Persönlich habe ich auch kein Problem mit den dortigen Leuten. Von den allgemeinen Einstellungen konnte ich zu den angestammten Europäern kaum Unterschiede feststellen, auch die Religion spielt größtenteils dort eine untergeordnete Rolle. Zudem ist der Trend in der türkischen Politik nach immer mehr Eigenständigkeit erkennbar, so kommt es mir jedenfalls vor, was ich auch gut finde. Früher wurde diese fast ausschließlich von den Militärs bestimmt, die von den Amerikanern finanziert werden, durch Erdogans Truppe wurde ein gewisses Gegengewicht dazu geschaffen.

Javea Offline



Beiträge: 9

08.06.2006 22:59
#9 RE: Die Türkei und die EU Antworten

Hallo...
Hier wurde von ethnischer Säuberung in Kerkuk oder so gesprochen, ich würde gerne mal wissen wie man so etwas von Kurden behaupten kann? Es entspricht keines Wegs der Realität.

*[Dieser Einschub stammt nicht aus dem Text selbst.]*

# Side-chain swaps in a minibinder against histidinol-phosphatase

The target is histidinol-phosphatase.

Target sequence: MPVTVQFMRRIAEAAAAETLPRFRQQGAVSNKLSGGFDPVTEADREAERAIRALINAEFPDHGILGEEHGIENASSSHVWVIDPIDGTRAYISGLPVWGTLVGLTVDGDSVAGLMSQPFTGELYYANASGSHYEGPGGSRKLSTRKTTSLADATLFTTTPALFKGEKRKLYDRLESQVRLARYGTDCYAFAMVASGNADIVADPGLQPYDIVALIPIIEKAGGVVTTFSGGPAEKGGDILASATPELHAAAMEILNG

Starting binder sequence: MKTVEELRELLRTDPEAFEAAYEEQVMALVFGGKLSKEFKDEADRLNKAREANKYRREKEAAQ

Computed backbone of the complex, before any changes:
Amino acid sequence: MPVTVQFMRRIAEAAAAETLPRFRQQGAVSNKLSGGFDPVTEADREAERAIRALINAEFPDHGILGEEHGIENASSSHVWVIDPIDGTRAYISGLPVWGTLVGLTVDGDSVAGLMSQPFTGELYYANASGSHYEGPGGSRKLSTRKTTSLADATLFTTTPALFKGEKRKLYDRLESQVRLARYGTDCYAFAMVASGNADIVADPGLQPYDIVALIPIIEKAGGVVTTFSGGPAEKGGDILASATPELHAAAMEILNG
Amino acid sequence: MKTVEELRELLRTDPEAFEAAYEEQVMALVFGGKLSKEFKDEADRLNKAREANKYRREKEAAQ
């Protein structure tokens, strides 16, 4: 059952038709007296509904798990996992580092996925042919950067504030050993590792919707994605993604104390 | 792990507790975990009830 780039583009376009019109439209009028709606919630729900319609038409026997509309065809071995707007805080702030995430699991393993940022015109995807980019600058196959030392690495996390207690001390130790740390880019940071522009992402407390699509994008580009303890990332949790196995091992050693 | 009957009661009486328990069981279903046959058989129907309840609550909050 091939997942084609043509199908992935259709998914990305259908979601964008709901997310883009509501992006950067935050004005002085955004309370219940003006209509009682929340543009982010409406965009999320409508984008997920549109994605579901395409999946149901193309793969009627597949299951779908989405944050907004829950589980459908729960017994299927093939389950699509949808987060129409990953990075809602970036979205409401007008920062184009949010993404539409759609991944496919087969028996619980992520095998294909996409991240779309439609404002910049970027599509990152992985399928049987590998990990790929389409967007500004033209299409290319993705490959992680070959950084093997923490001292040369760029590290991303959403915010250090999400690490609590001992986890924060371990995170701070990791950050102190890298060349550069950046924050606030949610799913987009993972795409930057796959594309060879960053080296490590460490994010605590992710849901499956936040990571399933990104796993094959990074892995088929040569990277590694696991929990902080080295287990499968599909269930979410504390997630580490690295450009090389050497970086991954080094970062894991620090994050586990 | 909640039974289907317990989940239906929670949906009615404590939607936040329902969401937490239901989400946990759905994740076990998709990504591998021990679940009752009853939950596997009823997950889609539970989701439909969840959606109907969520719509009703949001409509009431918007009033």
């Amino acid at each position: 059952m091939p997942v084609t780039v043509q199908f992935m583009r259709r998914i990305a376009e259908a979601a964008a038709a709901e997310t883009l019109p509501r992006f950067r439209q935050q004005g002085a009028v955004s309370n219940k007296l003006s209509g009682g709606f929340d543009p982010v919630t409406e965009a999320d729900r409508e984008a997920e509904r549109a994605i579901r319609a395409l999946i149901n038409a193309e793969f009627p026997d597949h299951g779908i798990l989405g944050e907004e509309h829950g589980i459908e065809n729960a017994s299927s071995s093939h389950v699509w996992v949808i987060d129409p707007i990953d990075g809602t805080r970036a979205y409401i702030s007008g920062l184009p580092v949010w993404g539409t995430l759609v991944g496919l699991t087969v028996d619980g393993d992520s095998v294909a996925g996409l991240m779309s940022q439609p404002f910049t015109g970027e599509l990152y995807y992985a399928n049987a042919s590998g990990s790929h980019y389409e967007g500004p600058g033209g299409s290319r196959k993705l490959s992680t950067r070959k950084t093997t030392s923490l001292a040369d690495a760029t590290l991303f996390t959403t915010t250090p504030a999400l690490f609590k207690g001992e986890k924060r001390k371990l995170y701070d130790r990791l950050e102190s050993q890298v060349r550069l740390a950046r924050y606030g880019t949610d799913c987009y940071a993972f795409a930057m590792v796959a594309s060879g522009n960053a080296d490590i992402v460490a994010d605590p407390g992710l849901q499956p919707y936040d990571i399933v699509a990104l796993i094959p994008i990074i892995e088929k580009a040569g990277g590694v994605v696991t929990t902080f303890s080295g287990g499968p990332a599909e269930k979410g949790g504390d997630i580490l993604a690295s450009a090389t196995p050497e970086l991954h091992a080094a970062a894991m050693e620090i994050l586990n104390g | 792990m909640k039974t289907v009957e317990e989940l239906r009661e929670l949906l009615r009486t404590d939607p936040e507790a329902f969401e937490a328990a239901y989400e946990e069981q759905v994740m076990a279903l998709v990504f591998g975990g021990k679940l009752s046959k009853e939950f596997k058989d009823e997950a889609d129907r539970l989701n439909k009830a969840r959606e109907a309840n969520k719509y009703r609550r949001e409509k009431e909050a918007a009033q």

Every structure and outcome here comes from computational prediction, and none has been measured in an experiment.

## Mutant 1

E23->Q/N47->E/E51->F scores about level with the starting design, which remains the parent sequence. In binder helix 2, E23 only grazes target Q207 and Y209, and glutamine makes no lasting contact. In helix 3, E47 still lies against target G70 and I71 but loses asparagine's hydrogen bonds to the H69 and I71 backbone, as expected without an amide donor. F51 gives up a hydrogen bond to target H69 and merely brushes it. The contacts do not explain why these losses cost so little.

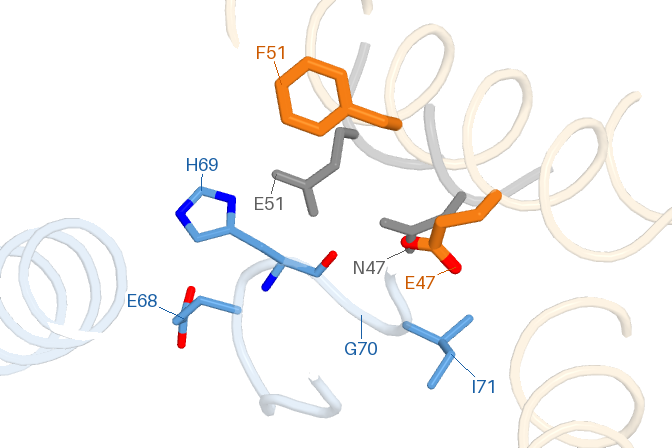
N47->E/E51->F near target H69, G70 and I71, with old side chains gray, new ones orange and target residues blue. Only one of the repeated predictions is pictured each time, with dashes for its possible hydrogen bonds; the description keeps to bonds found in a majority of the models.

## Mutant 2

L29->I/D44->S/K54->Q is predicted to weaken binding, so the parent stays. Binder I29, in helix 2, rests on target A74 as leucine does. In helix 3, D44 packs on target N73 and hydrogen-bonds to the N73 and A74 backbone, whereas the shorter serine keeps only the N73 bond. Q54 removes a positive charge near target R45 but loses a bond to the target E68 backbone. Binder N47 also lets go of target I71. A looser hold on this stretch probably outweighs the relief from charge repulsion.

Ich denke ebenfalls, dass die Türkei sich erst einmal reformieren muss, wenn sie in die EU aufgenommen werden möchte. Demokratie sollte nicht nur auf dem papier gelten, sondern auch in die Praxis umgesetzt werden. Die Foltermethoden gehn in der Türkei noch immer weiter und den Kurden werden ihre Rechte noch immer verwehrt, auch wenn man an der Oberfläche etwas anderes zeigen möchte.
Wie vorher auch gesagt wurde, wird das Genozid an den Armeniern geleugnet und andere Religionen haben es in der Türkei genau so schwer wie andere Kulturen.
Die Türkei weiß schon seit Jahren, dass es etwas an seinem System ändern muss, dennoch hält sie sich nicht an die Vereinbarungen.
Wenn man etwas will, dann sollte man auch bereit sein etwas dafür zu tun.